Joder, la primera vez que vi a Laura fue en una de esas noches de bar cutre en el centro, donde la gente va a desahogarse sin complicaciones. Yo era el típico pringao de oficina, treinta y pico, con una vida de mierda: curro monótono, polla reprimida y un montón de fantasías que me ponían a mil pero que nunca me atrevía a soltar. Me gustaba ver porno de dominación, ¿sabes? Esas tías que te hacen sentir pequeño y cachondo a la vez. Pero en la realidad, era un cero a la izquierda, siempre con la hostia de empalmado en secreto, soñando con que alguien me pusiera en mi sitio.

Ella entró como si el puto local fuera suyo. Alta, con curvas que te dejaban idiota: tetas firmes bajo una camiseta ajustada, culo redondo que se movía con esa seguridad de quien sabe que todos la miran. Pelo negro largo, ojos verdes que te clavaban como cuchillos, y una sonrisa cabrona que decía «tú no pintas nada aquí, pero ven si te atreves». Estaba tremenda, joder, de esas que te hacen sudar solo con un vistazo. Llevaba pantalones de cuero que le marcaban todo, y botas altas que crujían al andar. Me pilló mirándola desde la barra, y en vez de ignorarme, se acercó con una cerveza en la mano.

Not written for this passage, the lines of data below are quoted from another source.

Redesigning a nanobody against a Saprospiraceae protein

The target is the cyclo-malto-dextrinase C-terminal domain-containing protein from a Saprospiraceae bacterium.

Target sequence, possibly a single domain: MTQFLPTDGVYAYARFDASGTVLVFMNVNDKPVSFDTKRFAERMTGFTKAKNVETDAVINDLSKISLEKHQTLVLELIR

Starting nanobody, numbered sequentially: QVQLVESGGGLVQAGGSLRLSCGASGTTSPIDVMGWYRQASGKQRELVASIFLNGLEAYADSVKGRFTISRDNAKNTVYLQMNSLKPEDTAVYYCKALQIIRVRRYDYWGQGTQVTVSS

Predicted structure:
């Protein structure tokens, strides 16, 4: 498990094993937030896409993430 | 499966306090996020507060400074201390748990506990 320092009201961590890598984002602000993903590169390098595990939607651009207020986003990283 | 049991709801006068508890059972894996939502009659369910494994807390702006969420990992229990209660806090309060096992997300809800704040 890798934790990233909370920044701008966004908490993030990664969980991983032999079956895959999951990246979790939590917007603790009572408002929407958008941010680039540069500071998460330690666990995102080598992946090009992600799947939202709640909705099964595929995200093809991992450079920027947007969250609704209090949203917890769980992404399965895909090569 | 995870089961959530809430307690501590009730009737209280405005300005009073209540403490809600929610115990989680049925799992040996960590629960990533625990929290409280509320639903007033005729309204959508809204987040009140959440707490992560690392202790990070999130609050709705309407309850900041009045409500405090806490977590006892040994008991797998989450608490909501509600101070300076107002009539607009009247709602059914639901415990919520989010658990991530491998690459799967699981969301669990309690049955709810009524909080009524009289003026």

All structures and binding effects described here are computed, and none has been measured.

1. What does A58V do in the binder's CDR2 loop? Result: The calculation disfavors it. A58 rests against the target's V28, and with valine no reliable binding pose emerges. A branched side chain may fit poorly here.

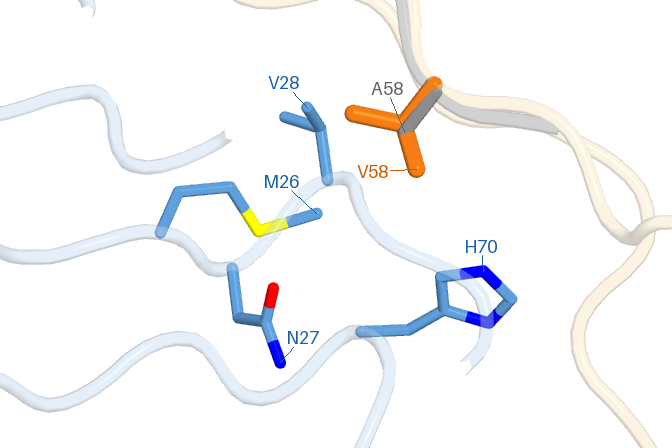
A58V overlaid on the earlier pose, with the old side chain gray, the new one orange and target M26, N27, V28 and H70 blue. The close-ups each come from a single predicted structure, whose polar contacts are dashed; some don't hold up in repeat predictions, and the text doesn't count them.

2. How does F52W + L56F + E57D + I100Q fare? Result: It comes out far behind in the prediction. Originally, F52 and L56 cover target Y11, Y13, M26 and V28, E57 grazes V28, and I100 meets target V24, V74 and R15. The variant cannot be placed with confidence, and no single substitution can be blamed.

«Oye, tú, el del traje barato. ¿Qué miras tanto?», me soltó directo, con esa voz ronca que me puso la piel de gallina. Intenté balbucear algo, pero ella se rio, se acercó más y me susurró al oído: «Te veo, perrito. Esas miraditas de cachorro perdido. ¿Quieres que te enseñe a ladrar?». Me quedé tieso, con la polla ya medio dura bajo los pantalones. No sé cómo, pero acabamos charlando, o más bien ella interrogándome como si yo fuera su puta presa. Me contó que era terapeuta sexual, pero de las que no se andan con chiquitas, y que le molaba el rollo de control total. Yo, el idiota, le confesé un poco de mis fantasías reprimidas, y ella me miró como si ya me tuviera pillado. «Mañana, mi casa. Si te portas bien, te dejo entrar en mi mundo. Palabra de seguridad: rojo para parar. ¿Entendido, putito?».

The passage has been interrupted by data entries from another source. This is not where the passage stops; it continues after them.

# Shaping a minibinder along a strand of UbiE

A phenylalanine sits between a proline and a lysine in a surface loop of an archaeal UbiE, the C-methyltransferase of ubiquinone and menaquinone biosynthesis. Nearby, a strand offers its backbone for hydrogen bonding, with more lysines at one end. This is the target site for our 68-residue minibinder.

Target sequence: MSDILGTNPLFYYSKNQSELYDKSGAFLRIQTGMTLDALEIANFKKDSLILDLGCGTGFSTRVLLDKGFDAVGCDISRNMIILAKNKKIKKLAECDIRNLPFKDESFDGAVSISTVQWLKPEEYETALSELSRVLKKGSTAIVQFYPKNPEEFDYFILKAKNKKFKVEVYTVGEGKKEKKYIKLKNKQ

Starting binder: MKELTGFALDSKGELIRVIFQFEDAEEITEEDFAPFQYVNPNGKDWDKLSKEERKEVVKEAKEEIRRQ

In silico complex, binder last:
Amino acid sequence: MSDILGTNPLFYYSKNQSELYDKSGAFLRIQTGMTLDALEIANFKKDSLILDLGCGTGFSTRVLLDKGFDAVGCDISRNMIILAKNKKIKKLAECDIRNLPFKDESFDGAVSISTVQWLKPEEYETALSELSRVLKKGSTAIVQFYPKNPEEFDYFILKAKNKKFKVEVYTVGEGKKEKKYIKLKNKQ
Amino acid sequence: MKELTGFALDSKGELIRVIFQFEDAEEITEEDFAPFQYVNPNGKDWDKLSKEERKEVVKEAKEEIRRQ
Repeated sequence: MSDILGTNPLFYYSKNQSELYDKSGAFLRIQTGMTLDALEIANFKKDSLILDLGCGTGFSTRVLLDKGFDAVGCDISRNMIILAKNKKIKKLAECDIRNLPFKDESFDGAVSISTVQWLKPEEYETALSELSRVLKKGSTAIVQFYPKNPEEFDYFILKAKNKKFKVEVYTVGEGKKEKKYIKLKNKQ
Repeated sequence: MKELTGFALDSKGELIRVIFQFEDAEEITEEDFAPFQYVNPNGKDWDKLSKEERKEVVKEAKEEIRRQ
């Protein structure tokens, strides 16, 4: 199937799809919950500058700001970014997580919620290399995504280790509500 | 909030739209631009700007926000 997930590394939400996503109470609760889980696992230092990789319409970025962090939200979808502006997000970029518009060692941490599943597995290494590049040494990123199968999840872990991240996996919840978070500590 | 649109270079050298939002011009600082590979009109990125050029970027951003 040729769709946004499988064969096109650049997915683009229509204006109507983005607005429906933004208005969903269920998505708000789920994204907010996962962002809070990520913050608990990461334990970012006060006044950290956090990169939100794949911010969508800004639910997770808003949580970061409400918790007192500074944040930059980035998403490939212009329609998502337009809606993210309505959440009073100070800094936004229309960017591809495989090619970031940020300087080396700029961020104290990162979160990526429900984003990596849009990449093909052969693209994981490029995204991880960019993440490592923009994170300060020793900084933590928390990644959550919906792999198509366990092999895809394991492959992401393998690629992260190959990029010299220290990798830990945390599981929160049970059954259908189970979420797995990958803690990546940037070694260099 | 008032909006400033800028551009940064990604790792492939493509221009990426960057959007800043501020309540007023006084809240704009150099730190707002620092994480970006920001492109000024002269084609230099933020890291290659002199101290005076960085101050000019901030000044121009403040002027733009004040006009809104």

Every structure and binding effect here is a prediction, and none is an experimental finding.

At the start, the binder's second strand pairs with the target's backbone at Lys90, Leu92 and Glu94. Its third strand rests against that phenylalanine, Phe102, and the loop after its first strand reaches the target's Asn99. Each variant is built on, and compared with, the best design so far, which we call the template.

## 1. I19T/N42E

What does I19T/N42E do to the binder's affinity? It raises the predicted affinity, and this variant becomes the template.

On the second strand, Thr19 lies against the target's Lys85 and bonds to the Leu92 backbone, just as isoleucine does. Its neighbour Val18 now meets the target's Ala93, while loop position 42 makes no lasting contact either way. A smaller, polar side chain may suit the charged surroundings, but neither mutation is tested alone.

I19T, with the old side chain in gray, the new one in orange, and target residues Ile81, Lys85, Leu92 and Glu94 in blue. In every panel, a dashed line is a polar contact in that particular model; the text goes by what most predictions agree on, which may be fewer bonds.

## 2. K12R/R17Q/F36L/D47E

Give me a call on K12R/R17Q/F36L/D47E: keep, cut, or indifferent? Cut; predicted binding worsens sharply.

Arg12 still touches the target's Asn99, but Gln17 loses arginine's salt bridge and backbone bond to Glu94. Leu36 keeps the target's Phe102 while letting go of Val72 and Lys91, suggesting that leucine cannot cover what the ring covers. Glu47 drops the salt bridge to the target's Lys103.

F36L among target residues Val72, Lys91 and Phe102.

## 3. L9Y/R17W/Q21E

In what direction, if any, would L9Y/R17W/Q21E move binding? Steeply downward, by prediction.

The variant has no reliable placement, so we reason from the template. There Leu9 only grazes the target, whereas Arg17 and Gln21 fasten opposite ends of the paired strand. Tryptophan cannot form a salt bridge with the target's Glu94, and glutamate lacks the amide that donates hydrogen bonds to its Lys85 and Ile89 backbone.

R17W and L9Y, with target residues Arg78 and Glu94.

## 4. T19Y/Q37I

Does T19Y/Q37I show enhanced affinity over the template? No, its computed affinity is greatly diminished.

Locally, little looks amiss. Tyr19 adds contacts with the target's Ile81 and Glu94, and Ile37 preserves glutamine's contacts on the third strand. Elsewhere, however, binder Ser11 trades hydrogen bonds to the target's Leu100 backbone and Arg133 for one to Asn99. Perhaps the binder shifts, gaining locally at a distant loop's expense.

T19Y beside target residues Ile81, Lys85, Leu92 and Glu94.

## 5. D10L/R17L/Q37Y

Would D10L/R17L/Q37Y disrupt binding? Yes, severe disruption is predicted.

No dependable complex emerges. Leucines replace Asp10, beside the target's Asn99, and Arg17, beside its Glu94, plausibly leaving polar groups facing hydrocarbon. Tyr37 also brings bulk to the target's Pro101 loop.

Asentí como un tonto, sabiendo que me tenía loco desde el minuto uno. Esa noche me pajeé tres veces pensando en ella, en cómo me miraría si me arrodillaba. Al día siguiente, ahí estaba yo, nervioso como un flan, llamando a su puerta. Ella abrió en bata, con el pelo revuelto y una sonrisa que prometía infierno y paraíso a partes iguales. «Entra, y quítate los zapatos. Esto empieza ya».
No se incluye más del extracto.